In her new book “Love for American Cars,” Maria Arbatova, with her characteristic natural candor, speaks about today’s era of “new Russian swindling,” from which, unfortunately, she herself did not escape.
“With cars in my family, things were oh so complicated. The first car was a beige Zaporozhets, born of domestic auto design after the hunchbacked and the big-eared ones. As a person with an injured leg, I was entitled to a car with hand controls. Getting it turned out to be fairly simple: simulator tests confirming the idiocy of the leg; a certificate confirming less idiotic eyesight and psyche; and a showdown with the auntie-distributor.
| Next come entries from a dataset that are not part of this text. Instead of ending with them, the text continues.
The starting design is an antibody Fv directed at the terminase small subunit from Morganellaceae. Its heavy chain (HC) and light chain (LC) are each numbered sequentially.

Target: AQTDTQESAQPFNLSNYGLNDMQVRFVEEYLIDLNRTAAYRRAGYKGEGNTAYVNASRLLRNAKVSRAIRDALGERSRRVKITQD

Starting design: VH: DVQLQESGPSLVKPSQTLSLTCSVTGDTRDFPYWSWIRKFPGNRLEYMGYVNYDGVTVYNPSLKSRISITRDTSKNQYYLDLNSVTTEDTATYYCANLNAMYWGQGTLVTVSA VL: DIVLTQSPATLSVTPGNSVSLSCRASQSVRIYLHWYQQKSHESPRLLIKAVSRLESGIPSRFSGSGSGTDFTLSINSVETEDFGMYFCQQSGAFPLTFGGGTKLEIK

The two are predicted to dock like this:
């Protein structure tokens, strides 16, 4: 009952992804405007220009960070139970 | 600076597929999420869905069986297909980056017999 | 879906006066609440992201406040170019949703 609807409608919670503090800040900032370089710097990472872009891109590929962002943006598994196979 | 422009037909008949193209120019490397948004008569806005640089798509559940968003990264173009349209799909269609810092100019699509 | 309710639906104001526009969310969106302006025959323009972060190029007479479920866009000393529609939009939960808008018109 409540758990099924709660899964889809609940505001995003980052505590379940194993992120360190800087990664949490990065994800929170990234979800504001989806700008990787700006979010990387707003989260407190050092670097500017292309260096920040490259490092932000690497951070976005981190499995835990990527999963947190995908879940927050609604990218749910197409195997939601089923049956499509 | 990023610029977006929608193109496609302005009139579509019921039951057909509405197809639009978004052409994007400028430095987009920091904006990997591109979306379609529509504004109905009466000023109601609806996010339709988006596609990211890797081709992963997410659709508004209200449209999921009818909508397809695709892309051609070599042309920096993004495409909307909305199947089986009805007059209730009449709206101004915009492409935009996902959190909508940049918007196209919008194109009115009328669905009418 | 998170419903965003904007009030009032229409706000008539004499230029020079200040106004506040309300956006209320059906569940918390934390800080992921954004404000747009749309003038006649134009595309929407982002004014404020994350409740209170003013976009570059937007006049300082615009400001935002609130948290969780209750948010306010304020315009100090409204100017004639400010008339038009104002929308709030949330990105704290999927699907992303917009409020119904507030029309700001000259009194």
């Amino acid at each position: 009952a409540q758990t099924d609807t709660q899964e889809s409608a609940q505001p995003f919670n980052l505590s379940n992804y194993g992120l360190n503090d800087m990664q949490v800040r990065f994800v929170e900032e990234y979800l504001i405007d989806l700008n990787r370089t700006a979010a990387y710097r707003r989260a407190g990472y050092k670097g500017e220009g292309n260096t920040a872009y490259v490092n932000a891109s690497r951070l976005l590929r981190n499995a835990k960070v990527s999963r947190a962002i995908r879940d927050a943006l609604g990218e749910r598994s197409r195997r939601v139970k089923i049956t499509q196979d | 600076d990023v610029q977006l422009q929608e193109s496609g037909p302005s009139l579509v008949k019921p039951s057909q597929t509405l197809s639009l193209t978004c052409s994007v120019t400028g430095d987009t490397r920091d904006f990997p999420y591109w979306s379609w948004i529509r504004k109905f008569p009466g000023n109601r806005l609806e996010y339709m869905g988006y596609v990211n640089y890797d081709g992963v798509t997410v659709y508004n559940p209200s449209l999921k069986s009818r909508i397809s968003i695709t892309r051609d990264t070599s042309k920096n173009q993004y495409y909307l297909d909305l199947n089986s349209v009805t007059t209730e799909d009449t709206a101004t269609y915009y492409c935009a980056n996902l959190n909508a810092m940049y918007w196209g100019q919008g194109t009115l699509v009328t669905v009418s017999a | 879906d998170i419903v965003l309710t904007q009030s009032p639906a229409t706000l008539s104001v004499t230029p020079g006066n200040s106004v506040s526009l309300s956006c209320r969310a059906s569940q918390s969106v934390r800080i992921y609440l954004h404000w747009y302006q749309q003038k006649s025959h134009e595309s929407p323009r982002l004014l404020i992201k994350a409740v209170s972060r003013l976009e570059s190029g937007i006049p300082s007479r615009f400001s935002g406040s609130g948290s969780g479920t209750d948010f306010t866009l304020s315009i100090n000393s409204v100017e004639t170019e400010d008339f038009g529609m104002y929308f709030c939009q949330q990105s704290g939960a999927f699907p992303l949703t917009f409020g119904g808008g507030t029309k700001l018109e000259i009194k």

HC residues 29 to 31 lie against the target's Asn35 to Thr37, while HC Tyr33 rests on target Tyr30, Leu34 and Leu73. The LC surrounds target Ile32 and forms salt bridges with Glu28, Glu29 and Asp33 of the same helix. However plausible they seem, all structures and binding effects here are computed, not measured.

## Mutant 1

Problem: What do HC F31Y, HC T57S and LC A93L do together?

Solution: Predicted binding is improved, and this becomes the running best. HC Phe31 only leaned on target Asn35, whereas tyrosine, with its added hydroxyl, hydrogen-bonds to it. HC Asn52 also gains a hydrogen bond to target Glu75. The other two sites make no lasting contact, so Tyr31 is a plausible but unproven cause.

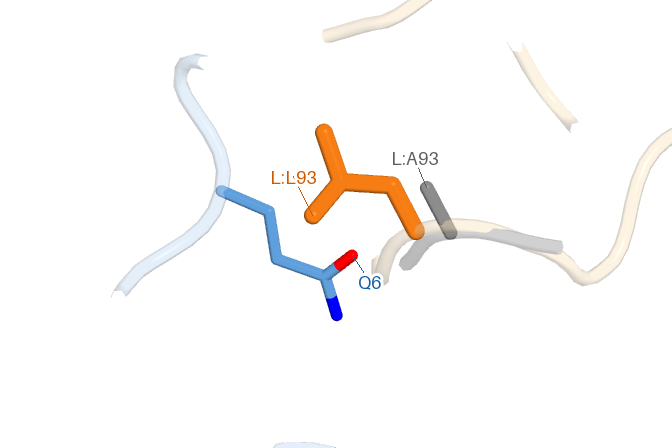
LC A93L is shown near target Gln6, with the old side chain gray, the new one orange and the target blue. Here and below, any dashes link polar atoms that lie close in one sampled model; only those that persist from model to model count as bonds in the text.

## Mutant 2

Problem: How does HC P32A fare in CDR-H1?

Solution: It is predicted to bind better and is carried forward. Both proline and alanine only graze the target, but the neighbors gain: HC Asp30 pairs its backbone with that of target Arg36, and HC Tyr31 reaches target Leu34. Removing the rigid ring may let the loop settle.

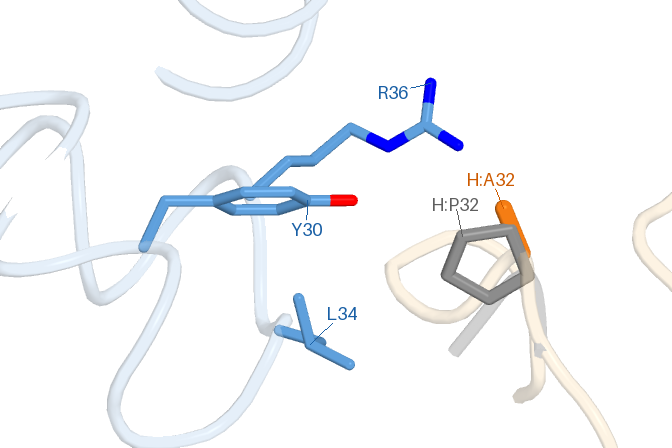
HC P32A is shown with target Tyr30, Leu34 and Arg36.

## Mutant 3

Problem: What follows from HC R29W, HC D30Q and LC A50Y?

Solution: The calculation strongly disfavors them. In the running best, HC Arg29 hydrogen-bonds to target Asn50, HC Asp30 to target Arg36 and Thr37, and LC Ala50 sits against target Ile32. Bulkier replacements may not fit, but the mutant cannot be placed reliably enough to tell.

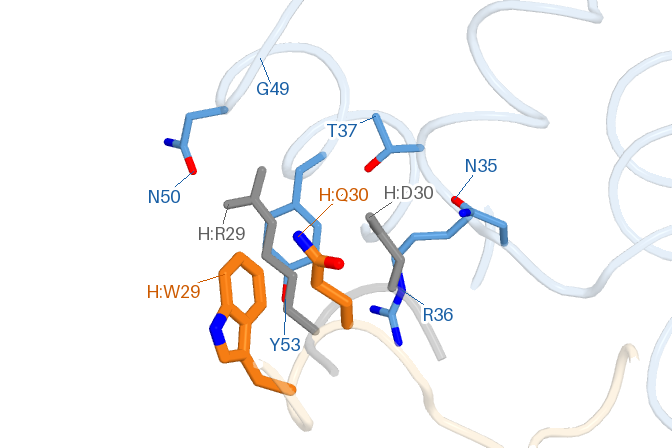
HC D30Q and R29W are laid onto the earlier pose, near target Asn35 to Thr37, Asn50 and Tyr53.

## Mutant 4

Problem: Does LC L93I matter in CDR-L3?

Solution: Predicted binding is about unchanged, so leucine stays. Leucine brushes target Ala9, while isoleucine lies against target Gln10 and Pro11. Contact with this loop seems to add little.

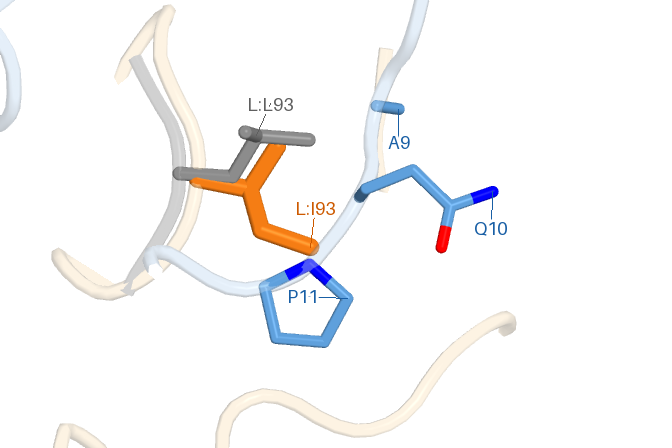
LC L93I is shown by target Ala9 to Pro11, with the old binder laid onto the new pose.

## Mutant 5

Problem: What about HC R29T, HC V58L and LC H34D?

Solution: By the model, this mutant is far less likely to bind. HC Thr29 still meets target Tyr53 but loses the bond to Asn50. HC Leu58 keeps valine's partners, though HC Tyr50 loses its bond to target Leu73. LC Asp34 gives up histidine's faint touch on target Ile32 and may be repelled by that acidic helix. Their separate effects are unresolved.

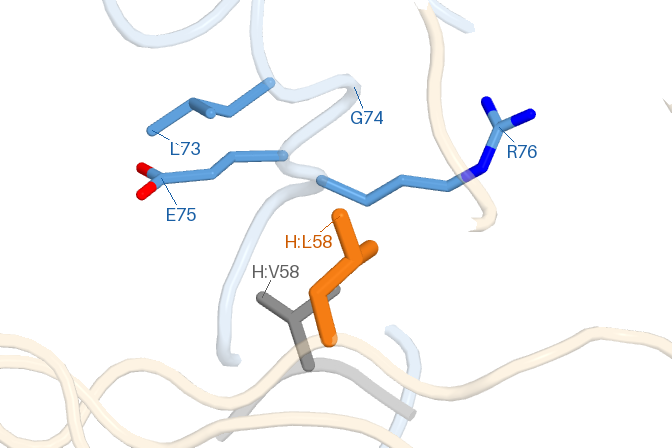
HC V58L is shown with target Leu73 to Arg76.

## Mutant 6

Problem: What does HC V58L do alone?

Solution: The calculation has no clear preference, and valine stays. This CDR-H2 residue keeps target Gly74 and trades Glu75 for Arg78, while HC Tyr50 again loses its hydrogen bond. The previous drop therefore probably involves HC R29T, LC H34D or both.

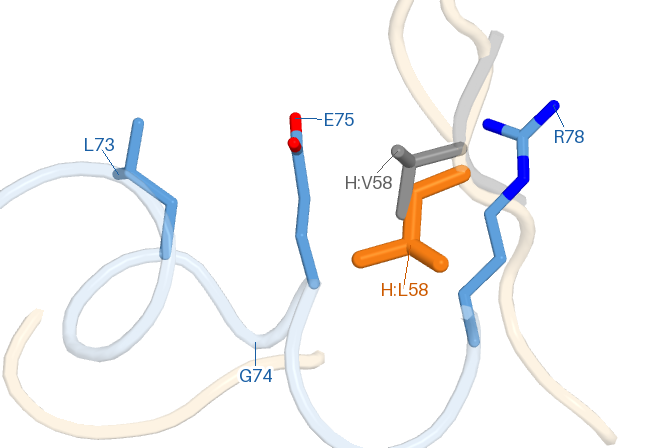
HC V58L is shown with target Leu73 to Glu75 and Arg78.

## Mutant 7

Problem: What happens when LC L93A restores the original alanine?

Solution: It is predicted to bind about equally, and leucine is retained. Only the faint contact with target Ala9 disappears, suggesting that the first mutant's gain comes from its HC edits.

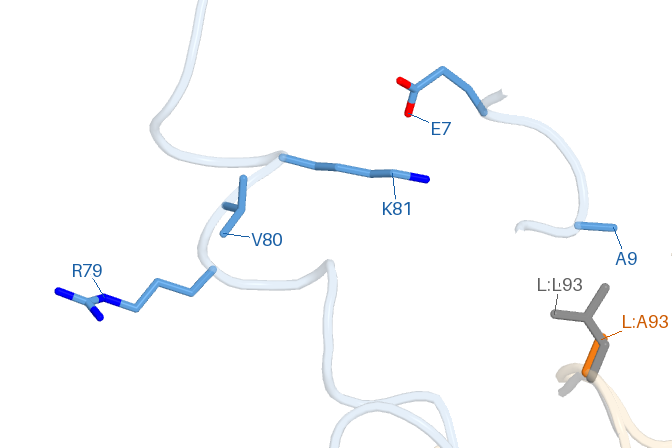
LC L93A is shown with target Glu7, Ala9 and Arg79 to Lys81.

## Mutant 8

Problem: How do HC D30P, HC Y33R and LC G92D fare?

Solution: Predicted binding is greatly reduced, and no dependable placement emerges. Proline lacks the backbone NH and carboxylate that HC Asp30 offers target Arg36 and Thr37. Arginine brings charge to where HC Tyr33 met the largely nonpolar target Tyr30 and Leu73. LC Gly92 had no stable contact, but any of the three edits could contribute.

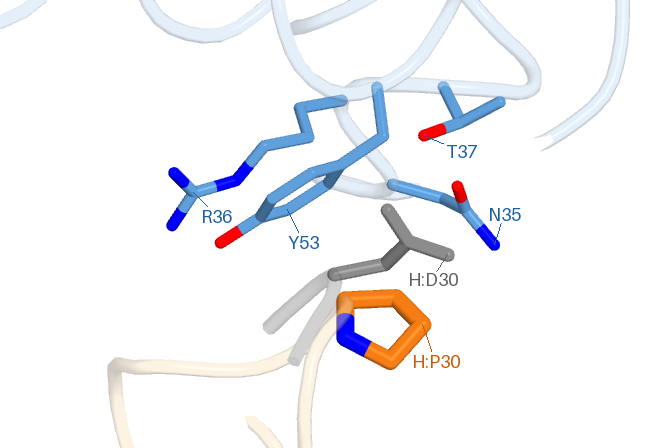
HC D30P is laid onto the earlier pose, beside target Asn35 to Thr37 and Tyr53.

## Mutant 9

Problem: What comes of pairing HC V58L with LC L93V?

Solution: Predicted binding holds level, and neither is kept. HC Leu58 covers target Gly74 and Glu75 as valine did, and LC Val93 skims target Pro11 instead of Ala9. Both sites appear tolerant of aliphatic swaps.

For the auntie sitting there handing out humiliating cars to humiliated invalids, I looked like a hole in formal logic. She had never once given a car to a young woman who showed up both with her husband and without a bribe. So she began furiously yelling that people like me had ‘no business, no reason, and no right’... I had sharpened my teeth on women like that, in life and in work. So I mournfully asked her for a sheet of paper and, right there on her desk, began writing a complaint to a higher authority about her—about the auntie’s—professional unfitness for that cozy position. Seeing that I was prepared for this sort of communication, the auntie first sheepishly flattened her ears, then began to sparkle, wriggle like a little devil, then burst into tears about the hard fate of women and a slight clouding of the mind from fatigue... After which she processed the papers at the speed of a jet plane. The line of disabled people present in the room looked at me like I was a bogatyr who had chopped off three heads of a dragon in one stroke.”